A New CYP2A6 Gene Deletion Responsible for the In Vivo Polymorphic Metabolism of (+)-cis-3,5-Dimethyl-2-(3-pyridyl)thiazolidin-4-one Hydrochloride in Humans

• Published in: The Journal of pharmacology and experimental therapeutics Vol. 289; no. 1; pp. 437 - 442
• Main Authors: Nunoya, Ken-Ichi, Yokoi, Tsuyoshi, Kimura, Kanzo, Kainuma, Tadashi, Satoh, Kunio, Kinoshita, Moritoshi, Kamataki, Tetsuya
• Format: Journal Article
• Language: English
• Published: United States American Society for Pharmacology and Experimental Therapeutics 01.04.1999
• Subjects: Adult; Alleles; Aryl Hydrocarbon Hydroxylases; Base Sequence; Blotting, Southern; Cytochrome P-450 CYP2A6; Cytochrome P-450 Enzyme System - genetics; Deoxyribonucleases, Type II Site-Specific - genetics; DNA - genetics; DNA - isolation & purification; Exons; Gene Library; Humans; Leukocytes - metabolism; Male; Mixed Function Oxygenases - genetics; Molecular Sequence Data; Phenotype; Platelet Aggregation Inhibitors - blood; Platelet Aggregation Inhibitors - metabolism; Platelet Aggregation Inhibitors - urine; Polymorphism, Restriction Fragment Length; Reverse Transcriptase Polymerase Chain Reaction; Sequence Deletion; Thiazoles - blood; Thiazoles - metabolism; Thiazoles - urine; Thiazolidines
• ISSN: 0022-3565; 1521-0103
• DOI: 10.1016/s0022-3565(24)38154-6

(+)- Cis -3,5-dimethyl-2-(3-pyridyl)thiazolidin-4-one hydrochloride (SM-12502) is a newly developed drug as a platelet-activating factor receptor antagonist.

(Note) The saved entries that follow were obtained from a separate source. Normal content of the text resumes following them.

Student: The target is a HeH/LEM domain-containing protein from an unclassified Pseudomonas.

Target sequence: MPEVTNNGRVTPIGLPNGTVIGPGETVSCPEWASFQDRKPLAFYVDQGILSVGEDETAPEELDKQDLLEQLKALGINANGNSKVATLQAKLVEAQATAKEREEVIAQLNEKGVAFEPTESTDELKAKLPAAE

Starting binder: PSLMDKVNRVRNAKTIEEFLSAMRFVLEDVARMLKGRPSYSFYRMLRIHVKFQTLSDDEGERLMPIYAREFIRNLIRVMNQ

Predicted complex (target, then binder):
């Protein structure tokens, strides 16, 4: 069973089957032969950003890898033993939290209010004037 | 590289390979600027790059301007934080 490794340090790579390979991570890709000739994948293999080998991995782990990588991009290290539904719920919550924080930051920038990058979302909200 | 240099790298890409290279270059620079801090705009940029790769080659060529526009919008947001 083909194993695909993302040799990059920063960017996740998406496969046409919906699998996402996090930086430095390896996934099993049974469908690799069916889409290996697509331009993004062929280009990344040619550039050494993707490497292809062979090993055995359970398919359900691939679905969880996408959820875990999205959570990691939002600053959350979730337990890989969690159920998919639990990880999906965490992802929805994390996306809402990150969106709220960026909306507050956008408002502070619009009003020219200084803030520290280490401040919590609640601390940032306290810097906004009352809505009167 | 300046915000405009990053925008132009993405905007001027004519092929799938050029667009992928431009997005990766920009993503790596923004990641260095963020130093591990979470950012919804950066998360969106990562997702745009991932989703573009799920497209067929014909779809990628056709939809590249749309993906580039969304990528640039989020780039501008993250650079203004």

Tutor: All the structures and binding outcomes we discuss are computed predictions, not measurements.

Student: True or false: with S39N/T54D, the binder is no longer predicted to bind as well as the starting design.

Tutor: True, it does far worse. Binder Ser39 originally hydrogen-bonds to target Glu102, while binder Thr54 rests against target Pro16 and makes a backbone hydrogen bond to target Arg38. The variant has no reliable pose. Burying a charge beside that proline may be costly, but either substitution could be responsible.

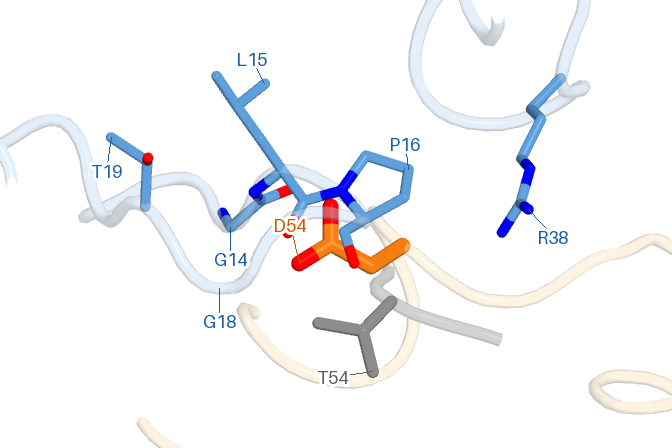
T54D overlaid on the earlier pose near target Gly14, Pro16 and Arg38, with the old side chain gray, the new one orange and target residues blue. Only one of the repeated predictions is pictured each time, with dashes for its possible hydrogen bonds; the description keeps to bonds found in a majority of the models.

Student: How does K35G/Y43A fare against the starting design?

The disposition of SM-12502 was investigated in plasma from 28 healthy Japanese volunteers after a single i.v. administration of SM-12502. Three of 28 subjects were phenotyped as poor metabolizers (PMs). Genomic DNAs from three extensive metabolizers or three PMs of SM-12502 were analyzed by Southern blot analysis with CYP2A6 cDNA as a probe. DNAs from three PMs digested with Sac I and Sph I showed novel restriction fragment length polymorphisms (RFLPs); one type without 4.5- and 2.6-kb fragments and a weak density of a 6.4-kb fragment (E-type), and the other type without 7.1- and 5.5-kb restriction fragments (C′-type) as compared with three extensive metabolizers, respectively. The deletional restriction fragments specific to three PMs in Sac I- and Sph I-RFLPs were identified as CYP2A6 . Using polymerase chain reaction-RFLP analyses of the gene from the three PMs, we found that the exon 1, exon 8, and exon 9 in CYP2A6 were absent. A new RFLP characterized by Sac I and Sph I was found to be due to the entire gene deletion of the three exons and was associated with the decreased metabolism of SM-12502. This study demonstrates a new deletional allele in the human CYP2A6 gene responsible for the poor metabolic phenotype of SM-12502.